SOURCE DATA:
►

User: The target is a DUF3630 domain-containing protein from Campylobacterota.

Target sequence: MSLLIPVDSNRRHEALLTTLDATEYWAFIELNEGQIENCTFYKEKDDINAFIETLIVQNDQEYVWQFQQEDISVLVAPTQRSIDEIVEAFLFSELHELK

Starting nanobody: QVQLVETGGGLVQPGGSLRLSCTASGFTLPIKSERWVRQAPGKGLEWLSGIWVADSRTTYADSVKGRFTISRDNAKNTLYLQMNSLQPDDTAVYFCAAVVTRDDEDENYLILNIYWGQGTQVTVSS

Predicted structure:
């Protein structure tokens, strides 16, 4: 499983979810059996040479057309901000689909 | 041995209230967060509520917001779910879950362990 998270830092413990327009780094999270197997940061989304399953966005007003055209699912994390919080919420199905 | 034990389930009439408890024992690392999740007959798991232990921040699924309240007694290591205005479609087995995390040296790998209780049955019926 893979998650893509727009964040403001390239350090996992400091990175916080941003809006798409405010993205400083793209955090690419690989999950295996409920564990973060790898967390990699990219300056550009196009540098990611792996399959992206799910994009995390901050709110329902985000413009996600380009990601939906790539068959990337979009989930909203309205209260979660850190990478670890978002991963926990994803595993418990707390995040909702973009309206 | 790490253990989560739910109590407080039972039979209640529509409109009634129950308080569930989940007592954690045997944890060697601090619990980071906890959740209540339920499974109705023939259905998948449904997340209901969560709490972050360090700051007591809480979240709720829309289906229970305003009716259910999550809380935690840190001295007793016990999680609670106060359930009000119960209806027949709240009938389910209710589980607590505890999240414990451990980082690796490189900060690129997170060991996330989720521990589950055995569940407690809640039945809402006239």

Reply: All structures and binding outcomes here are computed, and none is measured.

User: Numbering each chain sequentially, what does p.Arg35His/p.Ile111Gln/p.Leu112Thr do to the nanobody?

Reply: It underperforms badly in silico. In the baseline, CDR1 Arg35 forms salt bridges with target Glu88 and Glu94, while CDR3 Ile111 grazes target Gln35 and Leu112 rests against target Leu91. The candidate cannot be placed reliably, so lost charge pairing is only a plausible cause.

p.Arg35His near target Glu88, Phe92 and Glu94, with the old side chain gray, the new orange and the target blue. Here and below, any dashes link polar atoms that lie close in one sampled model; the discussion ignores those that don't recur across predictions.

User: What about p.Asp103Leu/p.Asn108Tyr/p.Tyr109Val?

◄

PROBLEM REQUIREMENTS: Copy the lines above that hold the word "with".

YOUR RESPONSE:
Reply: It underperforms badly in silico. In the baseline, CDR1 Arg35 forms salt bridges with target Glu88 and Glu94, while CDR3 Ile111 grazes target Gln35 and Leu112 rests against target Leu91. The candidate cannot be placed reliably, so lost charge pairing is only a plausible cause.
p.Arg35His near target Glu88, Phe92 and Glu94, with the old side chain gray, the new orange and the target blue. Here and below, any dashes link polar atoms that lie close in one sampled model; the discussion ignores those that don't recur across predictions.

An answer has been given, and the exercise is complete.